─── Exercise data
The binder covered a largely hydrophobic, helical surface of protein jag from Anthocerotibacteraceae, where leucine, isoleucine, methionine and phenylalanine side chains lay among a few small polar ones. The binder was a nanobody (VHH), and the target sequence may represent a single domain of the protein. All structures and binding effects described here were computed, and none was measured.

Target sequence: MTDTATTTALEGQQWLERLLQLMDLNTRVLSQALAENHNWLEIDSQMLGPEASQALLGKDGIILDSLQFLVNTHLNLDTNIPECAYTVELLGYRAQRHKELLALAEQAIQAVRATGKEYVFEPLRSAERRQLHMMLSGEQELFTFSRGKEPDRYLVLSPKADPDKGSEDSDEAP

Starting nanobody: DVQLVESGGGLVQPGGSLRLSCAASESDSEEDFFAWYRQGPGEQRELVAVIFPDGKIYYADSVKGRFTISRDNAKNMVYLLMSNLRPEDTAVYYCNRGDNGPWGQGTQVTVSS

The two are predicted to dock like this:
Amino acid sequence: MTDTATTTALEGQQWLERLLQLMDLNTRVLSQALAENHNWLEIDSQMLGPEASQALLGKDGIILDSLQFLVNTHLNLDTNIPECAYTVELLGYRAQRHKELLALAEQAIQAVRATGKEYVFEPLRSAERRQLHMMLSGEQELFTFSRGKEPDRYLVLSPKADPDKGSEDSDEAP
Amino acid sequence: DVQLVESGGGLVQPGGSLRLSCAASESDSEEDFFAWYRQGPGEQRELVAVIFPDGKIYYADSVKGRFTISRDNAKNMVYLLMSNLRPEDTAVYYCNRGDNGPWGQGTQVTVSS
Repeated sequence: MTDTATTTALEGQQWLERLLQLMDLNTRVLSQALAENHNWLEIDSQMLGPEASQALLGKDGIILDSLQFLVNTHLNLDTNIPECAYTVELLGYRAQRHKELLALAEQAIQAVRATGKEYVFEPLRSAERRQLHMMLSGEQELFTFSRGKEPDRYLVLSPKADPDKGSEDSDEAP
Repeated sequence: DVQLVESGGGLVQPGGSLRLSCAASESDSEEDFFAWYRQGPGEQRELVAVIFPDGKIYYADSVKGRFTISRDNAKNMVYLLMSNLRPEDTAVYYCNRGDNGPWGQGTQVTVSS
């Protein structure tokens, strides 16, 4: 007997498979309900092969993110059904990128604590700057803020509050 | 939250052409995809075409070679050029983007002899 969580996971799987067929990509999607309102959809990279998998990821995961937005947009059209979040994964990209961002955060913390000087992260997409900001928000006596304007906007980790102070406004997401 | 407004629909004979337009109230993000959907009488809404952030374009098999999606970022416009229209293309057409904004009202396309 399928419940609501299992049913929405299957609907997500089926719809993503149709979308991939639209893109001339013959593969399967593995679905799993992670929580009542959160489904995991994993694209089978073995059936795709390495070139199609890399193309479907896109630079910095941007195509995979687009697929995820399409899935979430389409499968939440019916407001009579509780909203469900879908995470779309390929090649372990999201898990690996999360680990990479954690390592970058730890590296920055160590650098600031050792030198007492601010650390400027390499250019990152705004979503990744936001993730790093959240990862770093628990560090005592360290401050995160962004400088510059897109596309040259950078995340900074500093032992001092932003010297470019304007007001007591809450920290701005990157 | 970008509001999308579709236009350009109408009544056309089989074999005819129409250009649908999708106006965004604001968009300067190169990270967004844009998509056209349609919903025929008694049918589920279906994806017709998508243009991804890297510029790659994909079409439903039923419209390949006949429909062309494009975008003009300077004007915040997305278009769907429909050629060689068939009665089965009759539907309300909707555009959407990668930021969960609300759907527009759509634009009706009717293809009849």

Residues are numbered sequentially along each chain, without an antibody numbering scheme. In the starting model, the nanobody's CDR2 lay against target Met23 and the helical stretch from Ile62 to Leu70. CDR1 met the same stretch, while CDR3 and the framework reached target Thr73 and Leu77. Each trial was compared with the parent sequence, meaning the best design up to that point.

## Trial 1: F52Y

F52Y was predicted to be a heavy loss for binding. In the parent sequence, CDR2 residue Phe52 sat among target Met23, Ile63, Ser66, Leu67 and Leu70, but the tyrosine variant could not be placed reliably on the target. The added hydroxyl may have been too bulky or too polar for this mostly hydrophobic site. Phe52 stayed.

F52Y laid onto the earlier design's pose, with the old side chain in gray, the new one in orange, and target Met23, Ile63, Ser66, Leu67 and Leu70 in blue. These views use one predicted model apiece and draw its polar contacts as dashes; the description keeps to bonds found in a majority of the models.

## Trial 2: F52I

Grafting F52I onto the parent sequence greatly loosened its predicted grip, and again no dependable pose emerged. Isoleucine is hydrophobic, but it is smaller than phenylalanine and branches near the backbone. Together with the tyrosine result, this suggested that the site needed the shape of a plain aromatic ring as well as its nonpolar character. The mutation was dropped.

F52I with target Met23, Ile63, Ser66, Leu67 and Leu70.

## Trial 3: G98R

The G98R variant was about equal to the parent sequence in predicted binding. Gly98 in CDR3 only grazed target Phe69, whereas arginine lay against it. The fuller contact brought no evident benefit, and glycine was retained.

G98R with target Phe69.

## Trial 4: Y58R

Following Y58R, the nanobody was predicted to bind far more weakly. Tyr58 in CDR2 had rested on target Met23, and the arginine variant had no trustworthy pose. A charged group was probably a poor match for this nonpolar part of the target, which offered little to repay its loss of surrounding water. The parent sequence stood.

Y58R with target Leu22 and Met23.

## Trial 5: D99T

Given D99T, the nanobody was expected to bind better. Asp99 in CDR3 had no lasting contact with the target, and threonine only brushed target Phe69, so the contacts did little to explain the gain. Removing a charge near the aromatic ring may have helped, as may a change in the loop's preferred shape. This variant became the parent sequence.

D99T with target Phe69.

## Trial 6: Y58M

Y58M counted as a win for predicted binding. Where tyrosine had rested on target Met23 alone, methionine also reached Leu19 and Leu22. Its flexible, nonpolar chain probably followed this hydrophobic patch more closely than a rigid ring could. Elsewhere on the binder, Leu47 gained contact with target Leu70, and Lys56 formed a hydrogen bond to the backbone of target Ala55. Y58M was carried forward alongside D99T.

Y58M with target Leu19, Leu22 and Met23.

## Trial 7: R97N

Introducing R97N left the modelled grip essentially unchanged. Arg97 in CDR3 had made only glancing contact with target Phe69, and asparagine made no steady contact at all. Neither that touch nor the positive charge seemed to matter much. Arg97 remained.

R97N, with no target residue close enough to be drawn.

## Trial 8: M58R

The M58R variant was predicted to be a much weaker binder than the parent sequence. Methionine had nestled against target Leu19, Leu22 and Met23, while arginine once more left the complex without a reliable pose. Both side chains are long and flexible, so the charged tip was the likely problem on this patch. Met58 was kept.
──────
Your task:
Reproduce the entries above in full by retyping them exactly.

Response to this task:
The binder covered a largely hydrophobic, helical surface of protein jag from Anthocerotibacteraceae, where leucine, isoleucine, methionine and phenylalanine side chains lay among a few small polar ones. The binder was a nanobody (VHH), and the target sequence may represent a single domain of the protein. All structures and binding effects described here were computed, and none was measured.

Target sequence: MTDTATTTALEGQQWLERLLQLMDLNTRVLSQALAENHNWLEIDSQMLGPEASQALLGKDGIILDSLQFLVNTHLNLDTNIPECAYTVELLGYRAQRHKELLALAEQAIQAVRATGKEYVFEPLRSAERRQLHMMLSGEQELFTFSRGKEPDRYLVLSPKADPDKGSEDSDEAP

Starting nanobody: DVQLVESGGGLVQPGGSLRLSCAASESDSEEDFFAWYRQGPGEQRELVAVIFPDGKIYYADSVKGRFTISRDNAKNMVYLLMSNLRPEDTAVYYCNRGDNGPWGQGTQVTVSS

The two are predicted to dock like this:
Amino acid sequence: MTDTATTTALEGQQWLERLLQLMDLNTRVLSQALAENHNWLEIDSQMLGPEASQALLGKDGIILDSLQFLVNTHLNLDTNIPECAYTVELLGYRAQRHKELLALAEQAIQAVRATGKEYVFEPLRSAERRQLHMMLSGEQELFTFSRGKEPDRYLVLSPKADPDKGSEDSDEAP
Amino acid sequence: DVQLVESGGGLVQPGGSLRLSCAASESDSEEDFFAWYRQGPGEQRELVAVIFPDGKIYYADSVKGRFTISRDNAKNMVYLLMSNLRPEDTAVYYCNRGDNGPWGQGTQVTVSS
Repeated sequence: MTDTATTTALEGQQWLERLLQLMDLNTRVLSQALAENHNWLEIDSQMLGPEASQALLGKDGIILDSLQFLVNTHLNLDTNIPECAYTVELLGYRAQRHKELLALAEQAIQAVRATGKEYVFEPLRSAERRQLHMMLSGEQELFTFSRGKEPDRYLVLSPKADPDKGSEDSDEAP
Repeated sequence: DVQLVESGGGLVQPGGSLRLSCAASESDSEEDFFAWYRQGPGEQRELVAVIFPDGKIYYADSVKGRFTISRDNAKNMVYLLMSNLRPEDTAVYYCNRGDNGPWGQGTQVTVSS
């Protein structure tokens, strides 16, 4: 007997498979309900092969993110059904990128604590700057803020509050 | 939250052409995809075409070679050029983007002899 969580996971799987067929990509999607309102959809990279998998990821995961937005947009059209979040994964990209961002955060913390000087992260997409900001928000006596304007906007980790102070406004997401 | 407004629909004979337009109230993000959907009488809404952030374009098999999606970022416009229209293309057409904004009202396309 399928419940609501299992049913929405299957609907997500089926719809993503149709979308991939639209893109001339013959593969399967593995679905799993992670929580009542959160489904995991994993694209089978073995059936795709390495070139199609890399193309479907896109630079910095941007195509995979687009697929995820399409899935979430389409499968939440019916407001009579509780909203469900879908995470779309390929090649372990999201898990690996999360680990990479954690390592970058730890590296920055160590650098600031050792030198007492601010650390400027390499250019990152705004979503990744936001993730790093959240990862770093628990560090005592360290401050995160962004400088510059897109596309040259950078995340900074500093032992001092932003010297470019304007007001007591809450920290701005990157 | 970008509001999308579709236009350009109408009544056309089989074999005819129409250009649908999708106006965004604001968009300067190169990270967004844009998509056209349609919903025929008694049918589920279906994806017709998508243009991804890297510029790659994909079409439903039923419209390949006949429909062309494009975008003009300077004007915040997305278009769907429909050629060689068939009665089965009759539907309300909707555009959407990668930021969960609300759907527009759509634009009706009717293809009849």

Residues are numbered sequentially along each chain, without an antibody numbering scheme. In the starting model, the nanobody's CDR2 lay against target Met23 and the helical stretch from Ile62 to Leu70. CDR1 met the same stretch, while CDR3 and the framework reached target Thr73 and Leu77. Each trial was compared with the parent sequence, meaning the best design up to that point.

## Trial 1: F52Y

F52Y was predicted to be a heavy loss for binding. In the parent sequence, CDR2 residue Phe52 sat among target Met23, Ile63, Ser66, Leu67 and Leu70, but the tyrosine variant could not be placed reliably on the target. The added hydroxyl may have been too bulky or too polar for this mostly hydrophobic site. Phe52 stayed.

F52Y laid onto the earlier design's pose, with the old side chain in gray, the new one in orange, and target Met23, Ile63, Ser66, Leu67 and Leu70 in blue. These views use one predicted model apiece and draw its polar contacts as dashes; the description keeps to bonds found in a majority of the models.

## Trial 2: F52I

Grafting F52I onto the parent sequence greatly loosened its predicted grip, and again no dependable pose emerged. Isoleucine is hydrophobic, but it is smaller than phenylalanine and branches near the backbone. Together with the tyrosine result, this suggested that the site needed the shape of a plain aromatic ring as well as its nonpolar character. The mutation was dropped.

F52I with target Met23, Ile63, Ser66, Leu67 and Leu70.

## Trial 3: G98R

The G98R variant was about equal to the parent sequence in predicted binding. Gly98 in CDR3 only grazed target Phe69, whereas arginine lay against it. The fuller contact brought no evident benefit, and glycine was retained.

G98R with target Phe69.

## Trial 4: Y58R

Following Y58R, the nanobody was predicted to bind far more weakly. Tyr58 in CDR2 had rested on target Met23, and the arginine variant had no trustworthy pose. A charged group was probably a poor match for this nonpolar part of the target, which offered little to repay its loss of surrounding water. The parent sequence stood.

Y58R with target Leu22 and Met23.

## Trial 5: D99T

Given D99T, the nanobody was expected to bind better. Asp99 in CDR3 had no lasting contact with the target, and threonine only brushed target Phe69, so the contacts did little to explain the gain. Removing a charge near the aromatic ring may have helped, as may a change in the loop's preferred shape. This variant became the parent sequence.

D99T with target Phe69.

## Trial 6: Y58M

Y58M counted as a win for predicted binding. Where tyrosine had rested on target Met23 alone, methionine also reached Leu19 and Leu22. Its flexible, nonpolar chain probably followed this hydrophobic patch more closely than a rigid ring could. Elsewhere on the binder, Leu47 gained contact with target Leu70, and Lys56 formed a hydrogen bond to the backbone of target Ala55. Y58M was carried forward alongside D99T.

Y58M with target Leu19, Leu22 and Met23.

## Trial 7: R97N

Introducing R97N left the modelled grip essentially unchanged. Arg97 in CDR3 had made only glancing contact with target Phe69, and asparagine made no steady contact at all. Neither that touch nor the positive charge seemed to matter much. Arg97 remained.

R97N, with no target residue close enough to be drawn.

## Trial 8: M58R

The M58R variant was predicted to be a much weaker binder than the parent sequence. Methionine had nestled against target Leu19, Leu22 and Met23, while arginine once more left the complex without a reliable pose. Both side chains are long and flexible, so the charged tip was the likely problem on this patch. Met58 was kept.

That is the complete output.